Selama ini, banyak guru pesimis dengan siswa dan tidak berani menggunakan strategi pembelajaran yang menantang. Guru beranggapan bahwa siswa tidak akan dapat diajak untuk berpikir sesuatu yang menantang. Meninjau penemuan Clements & Sarama, tampak bahwa anak-anak memiliki potensi untuk belajar matematika[5]. Yang diperlukan guru adalah keberanian untuk mengeksplor kemampuan dan memahami perkembangan anak-anak. Penting untuk mengembangkan kemampuan mengajar matematika dengan baik. Istilah learning trajectory digunakan untuk menggambarkan transformasi belajar yang dihasilkan dari partisipasi dalam aktivitas belajar matematika. Selanjutnya trajectory dari aktivitas untuk keseluruhan pembelajaran, berkisar seputar aktivitas belajar khusus yang mungkin hanya digunakan sebagai bagian dari pembelajaran matematika di kelas. Matematika sangat penting bagi keberhasilan anak dalam sekolah, di kelas dasar dan dalam pembelajaran masa depan. Lintasan belajar dapat dimanfaatkan sebagai alat yang tepat untuk melibatkan semua anak dalam menciptakan dan memahami matematika.

Mengembangkan etnomatematika dalam nuansa learning trajectory (lintasan belajar) berarti menanamkan dan memanfaatkan nilai-nilai budaya secara kontekstual dalam pembelajaran matematika dengan tahapan-tahapan belajar yang sesuai dengan perkembangan proses berpikir siswa, metode yang siswa pakai, ataupun tingkat-tingkat berpikir yang siswa tunjukkan. Dengan demikian diharapkan siswa dapat lebih mudah memahami konsep-konsep matematika bermuatan budaya. Oleh karena itu pada kesempatan ini penulis akan mengkaji berkaitan dengan pengembangan etnomatematika berorientasi pada learning trajectory.

 

Etnomatematika

Etnomatematika adalah sebuah studi yang mengkaji hubungan antara matematika dan budaya. Matematika sebagai ilmu dasar pun berkembang di seluruh negara. Setiap negara mempunyai budaya (culture) yang berbeda sehingga perkembangan matematika pun berbeda-beda karena dipengaruhi oleh culture yang ada.
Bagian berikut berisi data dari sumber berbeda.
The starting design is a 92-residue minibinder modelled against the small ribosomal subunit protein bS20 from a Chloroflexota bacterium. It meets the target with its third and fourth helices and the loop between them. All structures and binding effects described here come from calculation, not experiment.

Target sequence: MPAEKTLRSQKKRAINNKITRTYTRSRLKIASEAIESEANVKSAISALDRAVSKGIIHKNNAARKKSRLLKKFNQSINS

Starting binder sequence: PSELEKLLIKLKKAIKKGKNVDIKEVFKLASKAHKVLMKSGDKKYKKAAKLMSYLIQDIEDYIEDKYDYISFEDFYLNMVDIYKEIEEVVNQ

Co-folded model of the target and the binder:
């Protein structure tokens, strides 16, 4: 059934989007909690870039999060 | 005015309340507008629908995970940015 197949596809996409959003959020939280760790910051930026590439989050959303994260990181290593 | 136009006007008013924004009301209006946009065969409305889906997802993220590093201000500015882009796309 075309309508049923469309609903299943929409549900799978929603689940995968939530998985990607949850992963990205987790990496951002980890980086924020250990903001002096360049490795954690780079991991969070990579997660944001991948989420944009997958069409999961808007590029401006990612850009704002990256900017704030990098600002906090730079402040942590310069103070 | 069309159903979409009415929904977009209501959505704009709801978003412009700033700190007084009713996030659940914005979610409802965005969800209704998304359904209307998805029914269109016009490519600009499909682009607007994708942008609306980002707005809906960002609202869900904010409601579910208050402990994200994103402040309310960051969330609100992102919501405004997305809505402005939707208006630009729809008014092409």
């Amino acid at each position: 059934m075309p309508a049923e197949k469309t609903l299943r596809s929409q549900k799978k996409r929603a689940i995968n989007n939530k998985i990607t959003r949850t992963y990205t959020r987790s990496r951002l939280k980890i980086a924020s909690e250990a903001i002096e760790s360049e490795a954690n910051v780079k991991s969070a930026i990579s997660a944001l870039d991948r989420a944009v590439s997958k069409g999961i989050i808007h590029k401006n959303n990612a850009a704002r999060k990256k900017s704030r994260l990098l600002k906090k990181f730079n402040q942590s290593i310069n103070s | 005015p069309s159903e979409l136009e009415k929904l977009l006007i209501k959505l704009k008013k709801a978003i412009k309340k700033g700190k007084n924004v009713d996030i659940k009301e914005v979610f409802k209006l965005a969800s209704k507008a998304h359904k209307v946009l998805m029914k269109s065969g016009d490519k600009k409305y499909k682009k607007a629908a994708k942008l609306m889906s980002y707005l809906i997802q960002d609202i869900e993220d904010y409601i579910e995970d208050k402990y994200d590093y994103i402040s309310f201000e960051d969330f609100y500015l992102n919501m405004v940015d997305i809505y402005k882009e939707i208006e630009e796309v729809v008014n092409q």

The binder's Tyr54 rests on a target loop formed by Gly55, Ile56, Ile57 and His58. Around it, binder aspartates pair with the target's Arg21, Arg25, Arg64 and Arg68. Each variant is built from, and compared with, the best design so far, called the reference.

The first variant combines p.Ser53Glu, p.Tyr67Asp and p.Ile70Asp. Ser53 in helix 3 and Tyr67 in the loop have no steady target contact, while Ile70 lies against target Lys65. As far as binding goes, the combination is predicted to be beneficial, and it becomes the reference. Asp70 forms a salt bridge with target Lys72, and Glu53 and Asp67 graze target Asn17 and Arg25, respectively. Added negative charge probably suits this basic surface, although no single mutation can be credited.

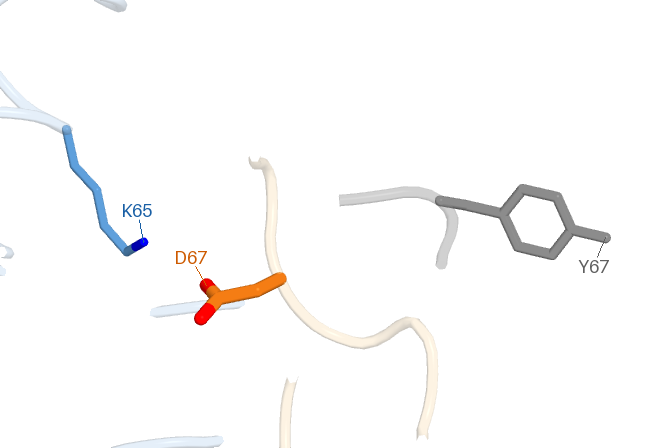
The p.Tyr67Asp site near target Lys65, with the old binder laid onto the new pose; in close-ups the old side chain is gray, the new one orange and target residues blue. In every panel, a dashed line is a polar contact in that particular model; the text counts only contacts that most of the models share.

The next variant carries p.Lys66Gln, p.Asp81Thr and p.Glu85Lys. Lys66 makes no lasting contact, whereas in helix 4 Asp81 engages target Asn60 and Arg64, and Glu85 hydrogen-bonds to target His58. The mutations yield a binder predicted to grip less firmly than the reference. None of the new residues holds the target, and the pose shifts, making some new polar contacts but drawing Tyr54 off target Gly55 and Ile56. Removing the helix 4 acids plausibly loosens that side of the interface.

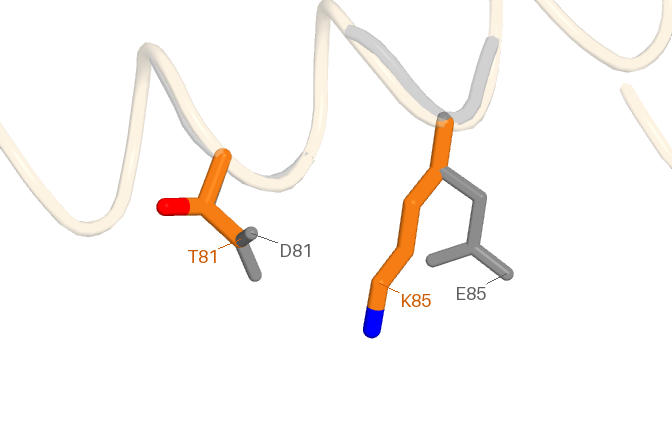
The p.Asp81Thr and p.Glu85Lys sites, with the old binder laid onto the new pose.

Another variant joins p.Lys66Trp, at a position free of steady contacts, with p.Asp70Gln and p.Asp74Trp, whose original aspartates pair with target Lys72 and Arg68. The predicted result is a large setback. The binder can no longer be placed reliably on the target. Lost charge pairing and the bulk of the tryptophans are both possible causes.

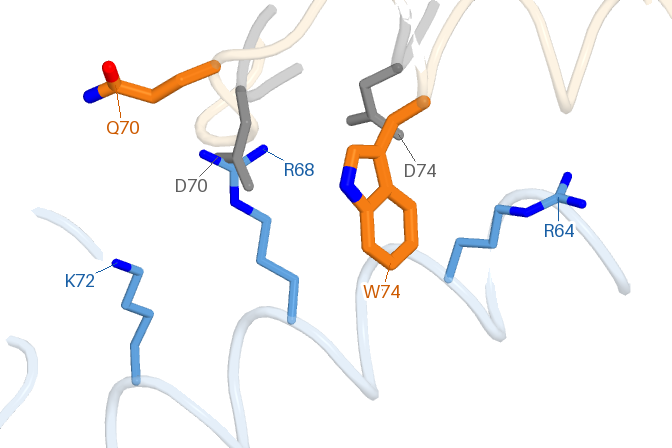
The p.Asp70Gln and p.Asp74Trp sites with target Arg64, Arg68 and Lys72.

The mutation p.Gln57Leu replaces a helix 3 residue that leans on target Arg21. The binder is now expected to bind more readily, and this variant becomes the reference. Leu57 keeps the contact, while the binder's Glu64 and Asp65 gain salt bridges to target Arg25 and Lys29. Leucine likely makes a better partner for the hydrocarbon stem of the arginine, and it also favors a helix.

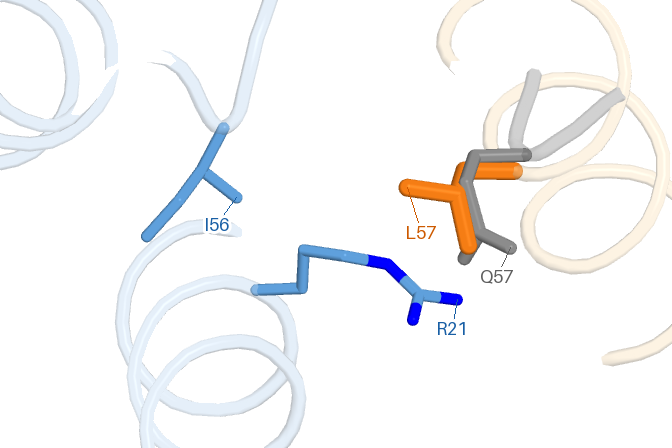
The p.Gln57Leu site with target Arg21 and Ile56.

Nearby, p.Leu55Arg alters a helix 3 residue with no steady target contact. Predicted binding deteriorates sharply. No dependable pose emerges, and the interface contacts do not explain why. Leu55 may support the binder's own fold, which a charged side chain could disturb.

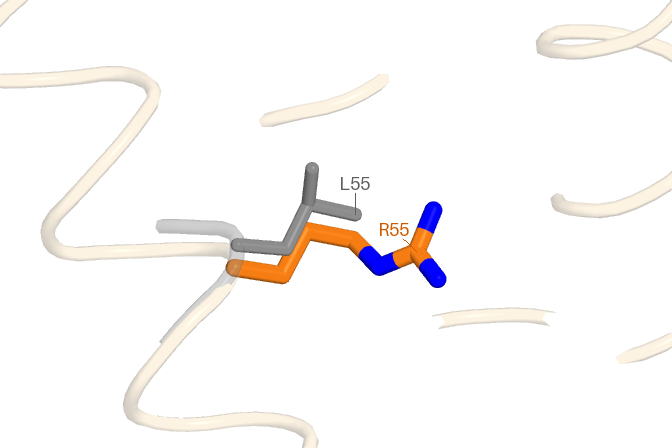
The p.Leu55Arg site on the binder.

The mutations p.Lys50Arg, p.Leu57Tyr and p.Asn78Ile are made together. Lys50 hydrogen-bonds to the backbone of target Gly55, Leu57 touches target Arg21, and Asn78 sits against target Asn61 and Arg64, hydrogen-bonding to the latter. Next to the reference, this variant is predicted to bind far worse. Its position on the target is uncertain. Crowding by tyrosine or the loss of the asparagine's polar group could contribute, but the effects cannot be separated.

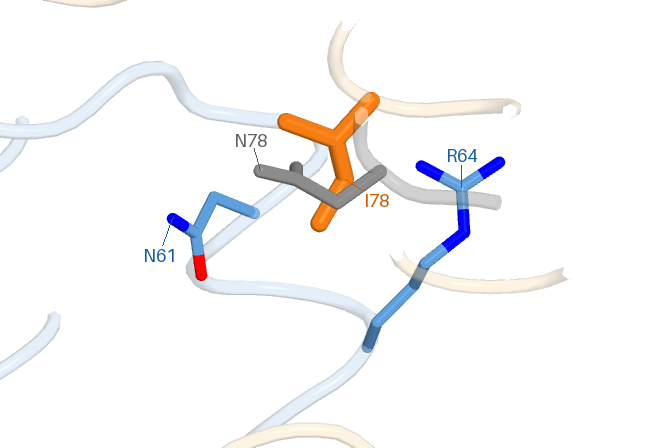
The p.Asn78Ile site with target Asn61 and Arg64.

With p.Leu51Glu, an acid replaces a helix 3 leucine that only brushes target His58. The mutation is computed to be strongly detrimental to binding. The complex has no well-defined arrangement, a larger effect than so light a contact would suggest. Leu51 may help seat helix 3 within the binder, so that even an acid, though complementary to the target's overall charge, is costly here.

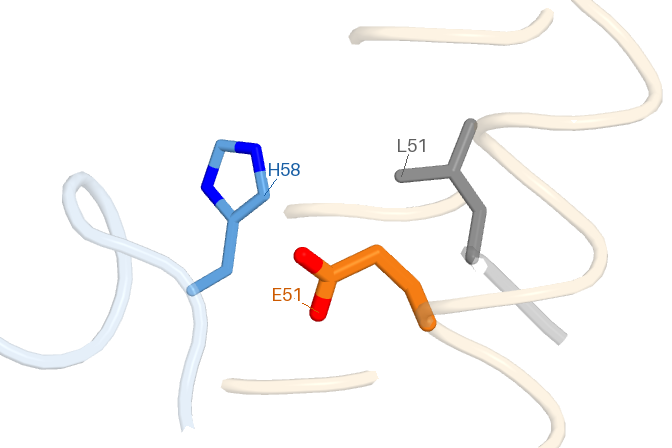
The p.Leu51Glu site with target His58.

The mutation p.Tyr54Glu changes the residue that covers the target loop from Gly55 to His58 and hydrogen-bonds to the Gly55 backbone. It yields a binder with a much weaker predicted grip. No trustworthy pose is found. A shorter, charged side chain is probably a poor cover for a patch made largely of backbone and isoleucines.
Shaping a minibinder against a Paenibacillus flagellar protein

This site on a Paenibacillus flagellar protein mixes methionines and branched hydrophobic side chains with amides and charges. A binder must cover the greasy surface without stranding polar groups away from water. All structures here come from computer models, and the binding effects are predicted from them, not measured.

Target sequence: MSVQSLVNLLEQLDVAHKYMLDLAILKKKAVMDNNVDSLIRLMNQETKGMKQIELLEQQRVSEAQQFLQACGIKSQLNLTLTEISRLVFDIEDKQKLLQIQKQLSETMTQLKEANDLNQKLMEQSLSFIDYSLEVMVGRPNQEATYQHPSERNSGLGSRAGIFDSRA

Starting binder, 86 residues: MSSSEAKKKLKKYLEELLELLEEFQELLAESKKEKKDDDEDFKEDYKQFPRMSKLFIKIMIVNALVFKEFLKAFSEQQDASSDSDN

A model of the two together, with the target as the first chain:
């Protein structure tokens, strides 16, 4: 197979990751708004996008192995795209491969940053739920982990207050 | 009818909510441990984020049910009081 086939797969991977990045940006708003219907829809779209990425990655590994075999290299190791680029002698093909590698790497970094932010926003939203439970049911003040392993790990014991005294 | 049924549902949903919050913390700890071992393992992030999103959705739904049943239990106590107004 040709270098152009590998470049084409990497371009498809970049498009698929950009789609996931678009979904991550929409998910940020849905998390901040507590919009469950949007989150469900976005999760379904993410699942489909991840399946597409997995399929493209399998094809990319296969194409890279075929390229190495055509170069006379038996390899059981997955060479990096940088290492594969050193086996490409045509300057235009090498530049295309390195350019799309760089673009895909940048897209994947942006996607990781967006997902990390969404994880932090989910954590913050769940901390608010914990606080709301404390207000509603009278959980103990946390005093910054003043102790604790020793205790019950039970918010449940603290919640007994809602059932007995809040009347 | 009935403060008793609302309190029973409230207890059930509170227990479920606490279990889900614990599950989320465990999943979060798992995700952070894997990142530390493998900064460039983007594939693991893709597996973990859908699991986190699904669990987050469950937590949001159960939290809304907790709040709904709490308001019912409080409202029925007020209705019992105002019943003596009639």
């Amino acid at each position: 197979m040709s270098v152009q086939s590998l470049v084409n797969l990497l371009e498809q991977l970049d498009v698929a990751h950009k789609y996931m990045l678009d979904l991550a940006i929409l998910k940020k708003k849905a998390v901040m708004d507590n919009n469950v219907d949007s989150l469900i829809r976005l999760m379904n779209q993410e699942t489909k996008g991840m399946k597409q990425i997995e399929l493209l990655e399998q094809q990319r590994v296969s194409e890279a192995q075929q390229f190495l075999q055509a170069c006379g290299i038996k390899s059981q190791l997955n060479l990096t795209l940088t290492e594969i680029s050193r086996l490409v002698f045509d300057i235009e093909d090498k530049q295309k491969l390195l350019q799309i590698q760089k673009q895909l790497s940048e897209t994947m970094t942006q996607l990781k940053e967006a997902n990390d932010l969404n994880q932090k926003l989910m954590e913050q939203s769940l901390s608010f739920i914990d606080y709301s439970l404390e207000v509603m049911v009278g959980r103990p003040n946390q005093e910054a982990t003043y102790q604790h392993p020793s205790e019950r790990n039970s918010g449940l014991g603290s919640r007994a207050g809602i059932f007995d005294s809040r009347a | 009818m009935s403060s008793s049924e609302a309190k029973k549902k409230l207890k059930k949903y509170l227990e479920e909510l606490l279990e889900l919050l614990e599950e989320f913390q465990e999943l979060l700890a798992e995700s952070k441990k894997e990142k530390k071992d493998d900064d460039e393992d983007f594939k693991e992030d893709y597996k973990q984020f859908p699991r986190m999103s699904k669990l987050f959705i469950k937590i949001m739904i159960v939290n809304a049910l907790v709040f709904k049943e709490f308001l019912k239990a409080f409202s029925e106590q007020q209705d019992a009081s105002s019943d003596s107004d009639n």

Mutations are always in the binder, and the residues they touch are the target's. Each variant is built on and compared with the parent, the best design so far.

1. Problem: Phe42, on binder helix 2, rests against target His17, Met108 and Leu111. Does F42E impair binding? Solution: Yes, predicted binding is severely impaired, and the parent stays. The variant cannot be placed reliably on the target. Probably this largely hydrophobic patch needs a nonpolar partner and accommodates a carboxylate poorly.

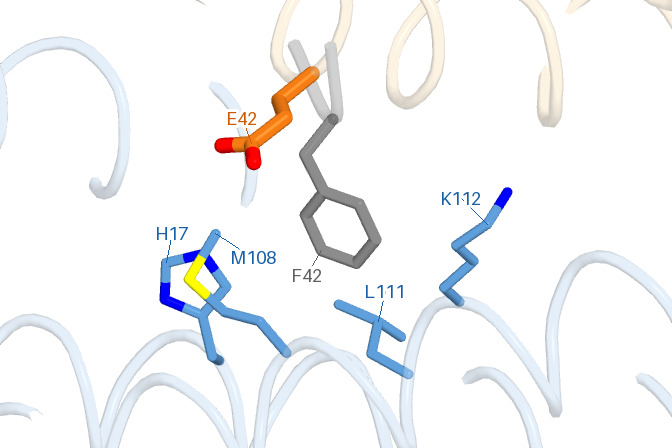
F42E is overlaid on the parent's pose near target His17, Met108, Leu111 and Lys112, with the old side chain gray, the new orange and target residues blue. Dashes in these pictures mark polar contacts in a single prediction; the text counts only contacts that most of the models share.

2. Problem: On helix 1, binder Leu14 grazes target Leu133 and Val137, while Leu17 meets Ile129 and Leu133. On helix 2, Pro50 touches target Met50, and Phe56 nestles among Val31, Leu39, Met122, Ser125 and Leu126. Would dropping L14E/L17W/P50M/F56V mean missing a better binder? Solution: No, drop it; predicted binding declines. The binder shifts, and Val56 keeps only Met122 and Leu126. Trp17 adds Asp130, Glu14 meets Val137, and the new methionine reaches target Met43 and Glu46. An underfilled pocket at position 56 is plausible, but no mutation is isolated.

Studi etnomatematika adalah suatu kajian yang meneliti cara sekelompok orang pada budaya tertentu dalam memahami, mengekspresikan, dan menggunakan konsep-konsep serta praktik-praktik kebudayaannya yang digambarkan oleh peneliti sebagai sesuatu yang matematis [6].

Etnomatematika juga didefinisikan sebagai matematika yang digunakan oleh kelompok-kelompok masyarakat/budaya, seperti masyarakat kota dan desa, kelompok-kelompok pekerja/buruh, golongan profesional, anak-anak pada usia tertentu, masyarakat pribumi, dan masih banyak kelompok lain yang dikenali dari sasaran/tujuan dan tradisi yang umum dari kelompok tersebut[7]. Kajian etnomatematika  yang begitu luas, menyebabkan  etnomatematika dianggap sebagai salah satu dari dua pusat pemikiran untuk memahami matematika[8]. Hal tersebut menimbulkan gagasan bahwa peranan  etnomatematika seharusnya memiliki pengaruh yang lebih luas dalam masyarakat dan pendidikan khususnya pendidikan matematika. Peranan tersebut sebenarnya sangat nyata sekali, tetapi hal terpenting adalah bagaimana usaha dan kerja keras kita untuk menampilkan konsep matematika yang ada dalam  etnomatematika  kedalam kegiatan pembelajaran, sehingga konsep tersebut dapat berhubungan secara langsung dengan budaya siswa dan dengan pengalamannya sehari-hari[9]. Jika kita dapat melakukannya, maka akan terciptalah sebuah pendekatan  etnomatematika dalam pembelajaran matematika dan diharapkan mampu membuat matematika di sekolah lebih relevan dan penuh makna bagi siswa dan kualitas pendidikannya.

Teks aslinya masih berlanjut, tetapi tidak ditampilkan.